Instructions to follow: Exactly the lines below from the line with "A7V and K8D, with" through the line with "I45L and K46L opposite" must make up the answer, both ends included and pictures left out.
Extracted records section start
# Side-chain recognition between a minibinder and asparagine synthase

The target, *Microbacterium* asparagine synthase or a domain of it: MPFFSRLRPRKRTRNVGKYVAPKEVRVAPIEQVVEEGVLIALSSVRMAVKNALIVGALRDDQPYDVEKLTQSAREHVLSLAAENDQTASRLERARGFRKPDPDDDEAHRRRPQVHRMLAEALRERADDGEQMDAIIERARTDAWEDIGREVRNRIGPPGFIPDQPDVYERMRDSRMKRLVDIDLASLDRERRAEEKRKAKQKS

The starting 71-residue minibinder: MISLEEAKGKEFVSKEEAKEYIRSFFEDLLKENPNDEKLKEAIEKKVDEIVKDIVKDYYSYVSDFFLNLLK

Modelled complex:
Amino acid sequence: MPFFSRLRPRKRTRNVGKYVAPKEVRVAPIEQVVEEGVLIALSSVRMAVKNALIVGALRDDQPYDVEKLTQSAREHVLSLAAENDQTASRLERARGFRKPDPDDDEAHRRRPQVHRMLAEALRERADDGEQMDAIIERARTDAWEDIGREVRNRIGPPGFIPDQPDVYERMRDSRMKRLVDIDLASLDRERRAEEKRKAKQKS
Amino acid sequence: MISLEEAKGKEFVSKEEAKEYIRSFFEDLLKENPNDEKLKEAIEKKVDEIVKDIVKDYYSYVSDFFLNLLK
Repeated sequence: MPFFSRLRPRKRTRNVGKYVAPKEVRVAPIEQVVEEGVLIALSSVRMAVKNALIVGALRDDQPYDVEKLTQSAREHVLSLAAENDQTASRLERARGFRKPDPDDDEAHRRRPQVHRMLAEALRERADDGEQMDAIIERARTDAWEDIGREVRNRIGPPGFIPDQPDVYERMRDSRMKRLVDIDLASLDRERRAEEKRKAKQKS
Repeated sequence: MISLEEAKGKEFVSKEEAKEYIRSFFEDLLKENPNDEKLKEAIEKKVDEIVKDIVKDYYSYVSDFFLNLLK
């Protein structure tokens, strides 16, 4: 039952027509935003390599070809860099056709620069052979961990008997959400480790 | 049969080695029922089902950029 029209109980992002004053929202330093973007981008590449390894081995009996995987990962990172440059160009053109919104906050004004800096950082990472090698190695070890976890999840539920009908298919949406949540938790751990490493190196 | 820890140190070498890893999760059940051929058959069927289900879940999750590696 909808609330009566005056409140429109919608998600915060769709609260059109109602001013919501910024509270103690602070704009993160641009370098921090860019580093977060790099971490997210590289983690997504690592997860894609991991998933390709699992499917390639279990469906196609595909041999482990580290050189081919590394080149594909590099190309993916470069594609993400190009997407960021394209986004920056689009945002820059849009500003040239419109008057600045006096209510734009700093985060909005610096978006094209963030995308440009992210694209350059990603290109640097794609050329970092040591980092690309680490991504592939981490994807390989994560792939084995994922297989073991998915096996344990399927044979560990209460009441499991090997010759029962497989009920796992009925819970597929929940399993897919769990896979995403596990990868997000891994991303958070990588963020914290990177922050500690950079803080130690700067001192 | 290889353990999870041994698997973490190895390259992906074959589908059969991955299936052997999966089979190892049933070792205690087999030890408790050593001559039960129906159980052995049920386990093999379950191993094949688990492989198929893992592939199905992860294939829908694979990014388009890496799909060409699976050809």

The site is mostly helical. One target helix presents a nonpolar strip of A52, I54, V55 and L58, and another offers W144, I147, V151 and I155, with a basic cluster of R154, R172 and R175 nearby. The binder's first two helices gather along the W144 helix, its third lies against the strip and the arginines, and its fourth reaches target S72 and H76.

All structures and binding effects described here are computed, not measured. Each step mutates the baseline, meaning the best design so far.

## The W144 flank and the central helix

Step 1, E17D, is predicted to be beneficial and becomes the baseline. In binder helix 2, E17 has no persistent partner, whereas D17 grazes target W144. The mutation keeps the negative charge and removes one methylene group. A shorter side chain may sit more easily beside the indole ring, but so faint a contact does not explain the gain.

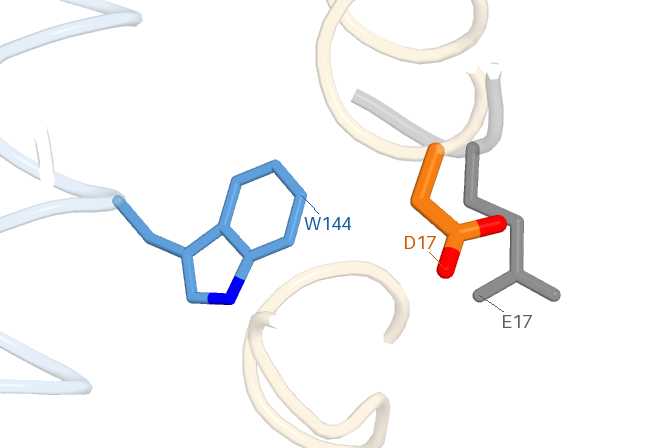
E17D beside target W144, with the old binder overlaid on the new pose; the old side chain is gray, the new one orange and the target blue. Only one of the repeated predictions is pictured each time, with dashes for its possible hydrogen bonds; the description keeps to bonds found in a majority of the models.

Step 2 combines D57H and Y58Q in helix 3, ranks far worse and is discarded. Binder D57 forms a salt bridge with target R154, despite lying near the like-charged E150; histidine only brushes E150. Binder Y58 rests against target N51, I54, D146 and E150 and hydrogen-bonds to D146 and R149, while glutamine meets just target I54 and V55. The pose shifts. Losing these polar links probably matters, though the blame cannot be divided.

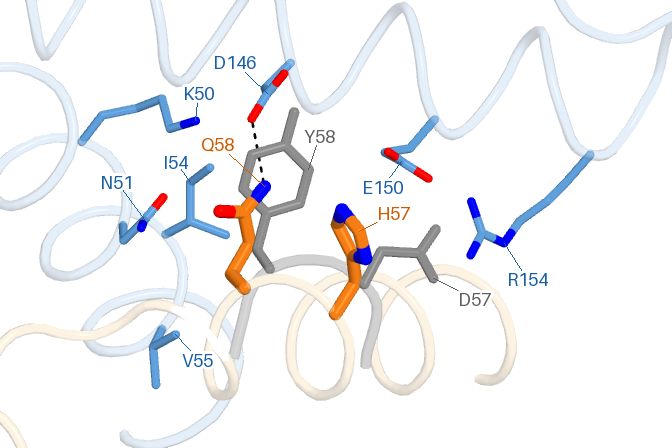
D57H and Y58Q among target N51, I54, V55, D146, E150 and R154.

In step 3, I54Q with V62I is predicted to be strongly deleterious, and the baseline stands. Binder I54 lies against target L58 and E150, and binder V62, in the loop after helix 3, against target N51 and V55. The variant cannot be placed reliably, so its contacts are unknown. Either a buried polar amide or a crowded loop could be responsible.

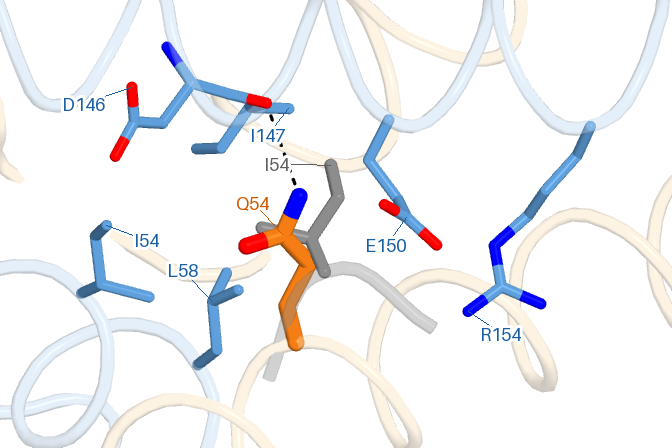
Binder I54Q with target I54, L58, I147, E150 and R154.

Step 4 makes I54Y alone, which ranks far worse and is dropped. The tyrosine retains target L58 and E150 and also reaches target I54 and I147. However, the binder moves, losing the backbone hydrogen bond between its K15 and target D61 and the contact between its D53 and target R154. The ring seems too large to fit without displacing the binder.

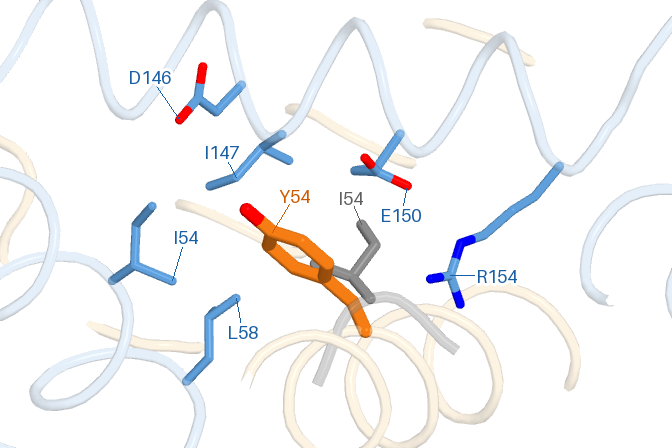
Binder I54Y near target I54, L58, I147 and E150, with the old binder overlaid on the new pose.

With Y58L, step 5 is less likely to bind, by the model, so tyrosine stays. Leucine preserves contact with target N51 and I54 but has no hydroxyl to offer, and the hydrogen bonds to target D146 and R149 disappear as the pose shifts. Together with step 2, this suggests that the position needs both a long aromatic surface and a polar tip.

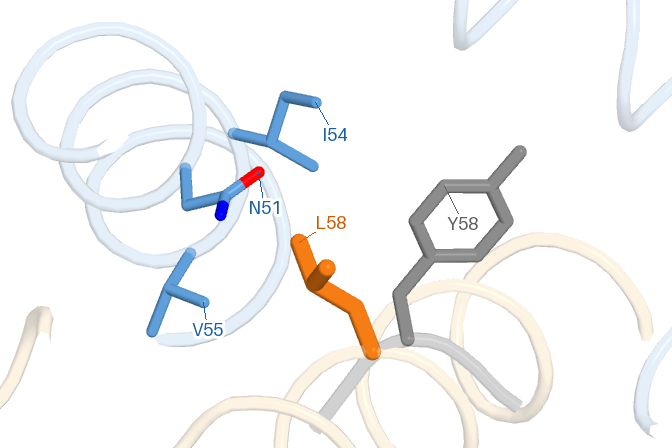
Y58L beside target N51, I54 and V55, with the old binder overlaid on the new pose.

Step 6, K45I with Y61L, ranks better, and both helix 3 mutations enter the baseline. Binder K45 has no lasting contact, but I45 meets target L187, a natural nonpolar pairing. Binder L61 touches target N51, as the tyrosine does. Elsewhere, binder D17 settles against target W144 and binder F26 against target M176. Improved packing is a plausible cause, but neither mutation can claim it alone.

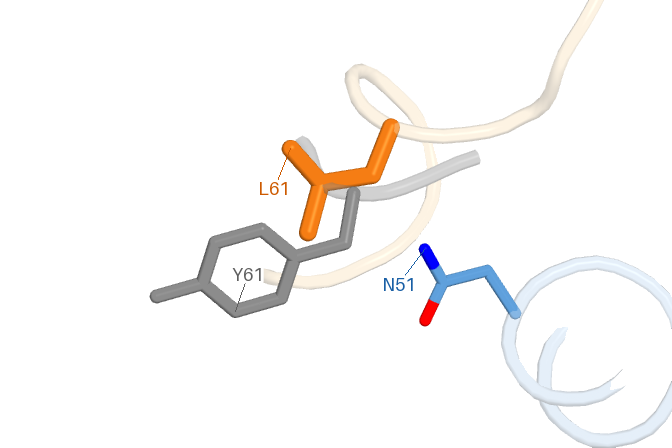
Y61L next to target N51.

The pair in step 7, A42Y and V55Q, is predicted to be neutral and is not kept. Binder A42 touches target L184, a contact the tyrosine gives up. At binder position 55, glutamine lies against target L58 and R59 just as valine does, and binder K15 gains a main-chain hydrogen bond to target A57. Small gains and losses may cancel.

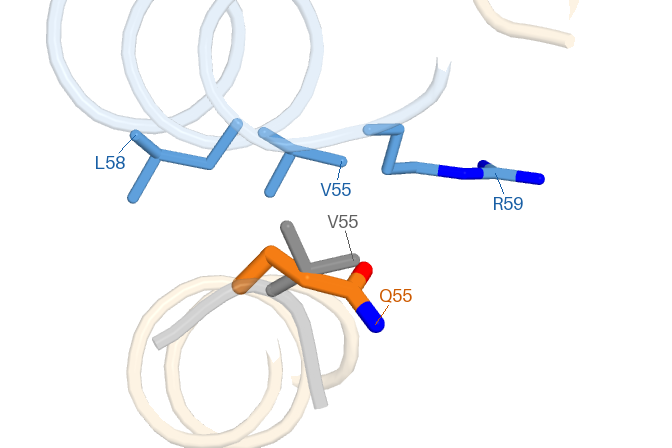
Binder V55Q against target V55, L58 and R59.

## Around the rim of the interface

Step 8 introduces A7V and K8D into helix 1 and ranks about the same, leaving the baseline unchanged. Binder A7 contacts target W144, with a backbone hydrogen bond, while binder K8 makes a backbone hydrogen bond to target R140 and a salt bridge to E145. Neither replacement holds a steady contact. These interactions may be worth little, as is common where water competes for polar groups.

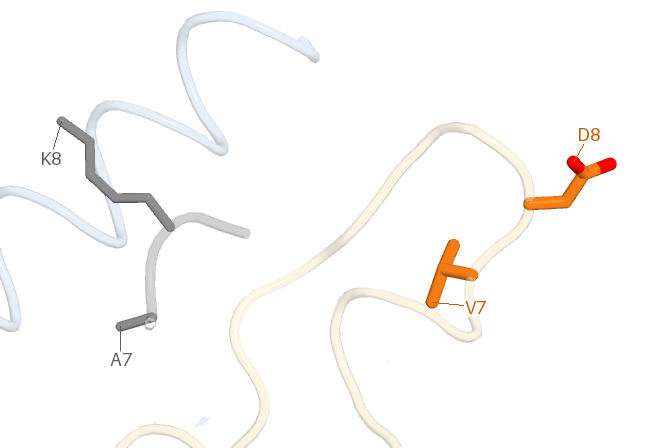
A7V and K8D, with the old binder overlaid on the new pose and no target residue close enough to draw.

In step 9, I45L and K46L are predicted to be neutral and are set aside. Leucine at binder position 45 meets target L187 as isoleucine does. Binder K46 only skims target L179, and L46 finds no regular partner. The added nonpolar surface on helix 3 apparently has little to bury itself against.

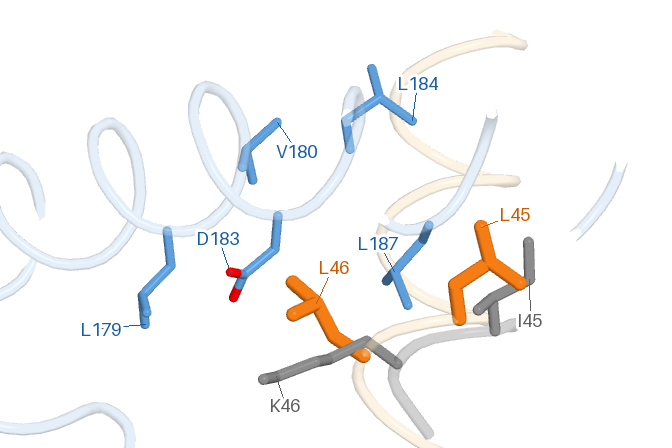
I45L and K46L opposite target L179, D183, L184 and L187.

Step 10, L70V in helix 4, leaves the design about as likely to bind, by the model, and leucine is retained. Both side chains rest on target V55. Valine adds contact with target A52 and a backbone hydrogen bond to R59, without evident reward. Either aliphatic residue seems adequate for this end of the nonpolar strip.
Extracted records section end
Response below:
A7V and K8D, with the old binder overlaid on the new pose and no target residue close enough to draw.

In step 9, I45L and K46L are predicted to be neutral and are set aside. Leucine at binder position 45 meets target L187 as isoleucine does. Binder K46 only skims target L179, and L46 finds no regular partner. The added nonpolar surface on helix 3 apparently has little to bury itself against.

I45L and K46L opposite target L179, D183, L184 and L187.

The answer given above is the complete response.